*Exercise prompt*. Examine each line of the listing below. Copy those in which the string "valine" appears.

*The data*.
--*--

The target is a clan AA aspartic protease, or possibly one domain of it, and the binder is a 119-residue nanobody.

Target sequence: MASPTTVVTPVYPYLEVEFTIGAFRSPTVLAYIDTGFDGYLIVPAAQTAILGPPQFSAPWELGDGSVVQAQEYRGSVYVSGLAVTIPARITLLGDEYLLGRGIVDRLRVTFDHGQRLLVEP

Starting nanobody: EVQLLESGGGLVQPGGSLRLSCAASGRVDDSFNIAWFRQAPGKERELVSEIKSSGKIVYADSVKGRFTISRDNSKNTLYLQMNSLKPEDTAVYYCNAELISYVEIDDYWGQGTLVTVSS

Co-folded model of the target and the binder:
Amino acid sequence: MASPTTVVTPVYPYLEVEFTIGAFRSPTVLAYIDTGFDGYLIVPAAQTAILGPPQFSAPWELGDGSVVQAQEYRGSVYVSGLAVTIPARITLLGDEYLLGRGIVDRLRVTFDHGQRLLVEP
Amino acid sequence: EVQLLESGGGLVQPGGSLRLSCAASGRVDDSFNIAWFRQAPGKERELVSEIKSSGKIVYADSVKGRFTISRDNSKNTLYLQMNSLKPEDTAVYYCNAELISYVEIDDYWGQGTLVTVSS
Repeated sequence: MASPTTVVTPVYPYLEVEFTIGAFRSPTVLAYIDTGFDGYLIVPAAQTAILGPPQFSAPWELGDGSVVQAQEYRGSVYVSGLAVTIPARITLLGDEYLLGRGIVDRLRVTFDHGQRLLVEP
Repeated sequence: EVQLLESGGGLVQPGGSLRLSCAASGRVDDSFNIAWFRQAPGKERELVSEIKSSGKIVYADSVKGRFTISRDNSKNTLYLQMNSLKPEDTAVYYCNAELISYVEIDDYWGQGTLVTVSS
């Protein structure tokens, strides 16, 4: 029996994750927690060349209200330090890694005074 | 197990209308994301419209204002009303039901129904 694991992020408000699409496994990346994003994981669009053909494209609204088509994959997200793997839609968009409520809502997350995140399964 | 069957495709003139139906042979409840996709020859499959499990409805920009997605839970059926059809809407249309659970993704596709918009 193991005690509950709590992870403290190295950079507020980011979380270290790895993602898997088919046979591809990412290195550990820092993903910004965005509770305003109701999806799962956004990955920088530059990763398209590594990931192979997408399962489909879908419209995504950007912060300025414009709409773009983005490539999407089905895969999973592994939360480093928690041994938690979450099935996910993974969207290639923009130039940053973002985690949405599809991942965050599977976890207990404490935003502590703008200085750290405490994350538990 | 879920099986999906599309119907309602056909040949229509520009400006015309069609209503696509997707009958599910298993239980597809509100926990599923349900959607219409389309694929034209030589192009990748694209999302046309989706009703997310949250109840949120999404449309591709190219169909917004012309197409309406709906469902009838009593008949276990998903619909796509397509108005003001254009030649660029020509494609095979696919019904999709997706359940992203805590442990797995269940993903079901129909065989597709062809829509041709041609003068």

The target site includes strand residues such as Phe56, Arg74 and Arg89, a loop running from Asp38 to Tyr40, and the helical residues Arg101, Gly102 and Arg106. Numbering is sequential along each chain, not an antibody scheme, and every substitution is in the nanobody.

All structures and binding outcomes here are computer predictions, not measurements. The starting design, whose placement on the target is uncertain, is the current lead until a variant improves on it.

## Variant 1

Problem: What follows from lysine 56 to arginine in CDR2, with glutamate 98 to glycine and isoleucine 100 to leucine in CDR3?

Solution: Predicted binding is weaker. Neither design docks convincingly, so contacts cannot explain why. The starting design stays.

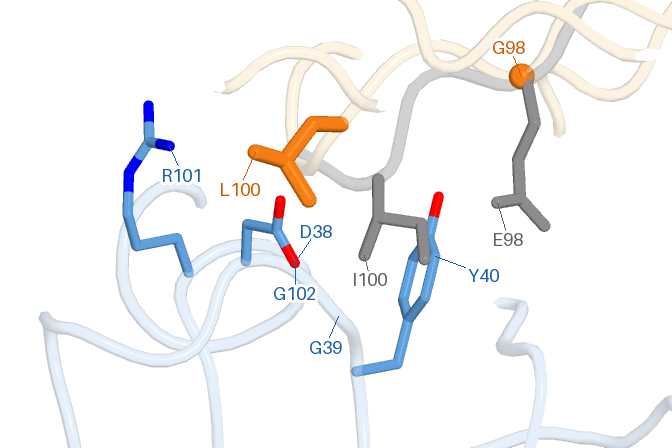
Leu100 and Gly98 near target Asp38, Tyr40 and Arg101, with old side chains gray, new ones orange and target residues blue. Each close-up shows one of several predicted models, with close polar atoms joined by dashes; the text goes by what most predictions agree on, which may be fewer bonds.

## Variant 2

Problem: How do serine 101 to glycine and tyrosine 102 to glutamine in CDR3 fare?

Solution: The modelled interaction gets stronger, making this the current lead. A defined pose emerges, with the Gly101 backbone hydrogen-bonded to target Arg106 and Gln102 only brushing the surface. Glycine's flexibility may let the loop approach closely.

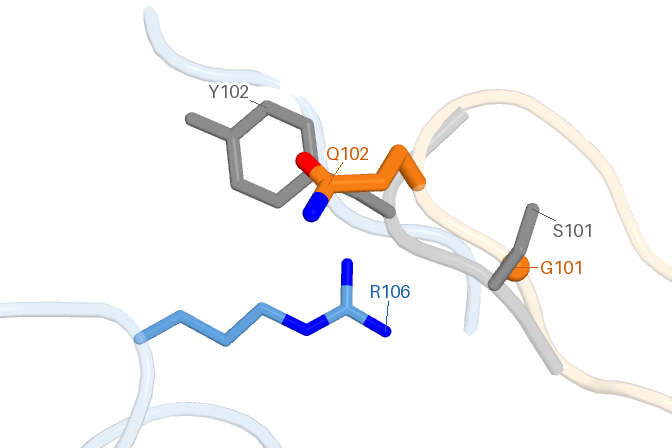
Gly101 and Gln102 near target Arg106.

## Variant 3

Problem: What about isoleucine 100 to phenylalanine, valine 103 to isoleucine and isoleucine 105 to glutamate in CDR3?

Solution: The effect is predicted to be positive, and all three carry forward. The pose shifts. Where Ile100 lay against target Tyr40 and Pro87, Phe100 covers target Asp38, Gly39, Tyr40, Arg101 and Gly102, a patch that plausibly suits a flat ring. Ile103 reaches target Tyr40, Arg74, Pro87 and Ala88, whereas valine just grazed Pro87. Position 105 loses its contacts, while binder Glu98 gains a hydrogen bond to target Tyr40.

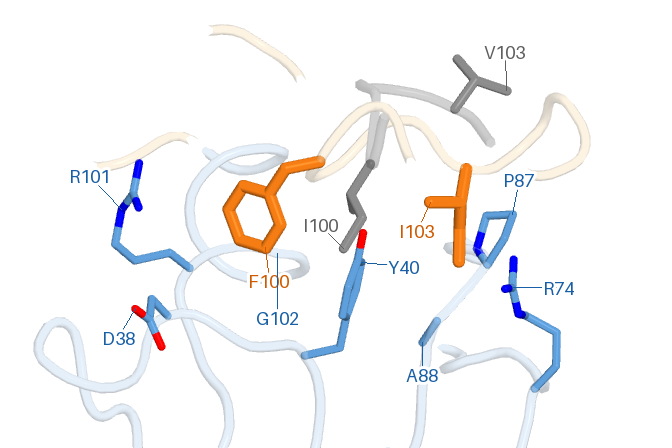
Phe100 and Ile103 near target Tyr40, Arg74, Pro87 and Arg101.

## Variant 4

--*--

*Solution to the exercise*.
Problem: What about isoleucine 100 to phenylalanine, valine 103 to isoleucine and isoleucine 105 to glutamate in CDR3?
Solution: The effect is predicted to be positive, and all three carry forward. The pose shifts. Where Ile100 lay against target Tyr40 and Pro87, Phe100 covers target Asp38, Gly39, Tyr40, Arg101 and Gly102, a patch that plausibly suits a flat ring. Ile103 reaches target Tyr40, Arg74, Pro87 and Ala88, whereas valine just grazed Pro87. Position 105 loses its contacts, while binder Glu98 gains a hydrogen bond to target Tyr40.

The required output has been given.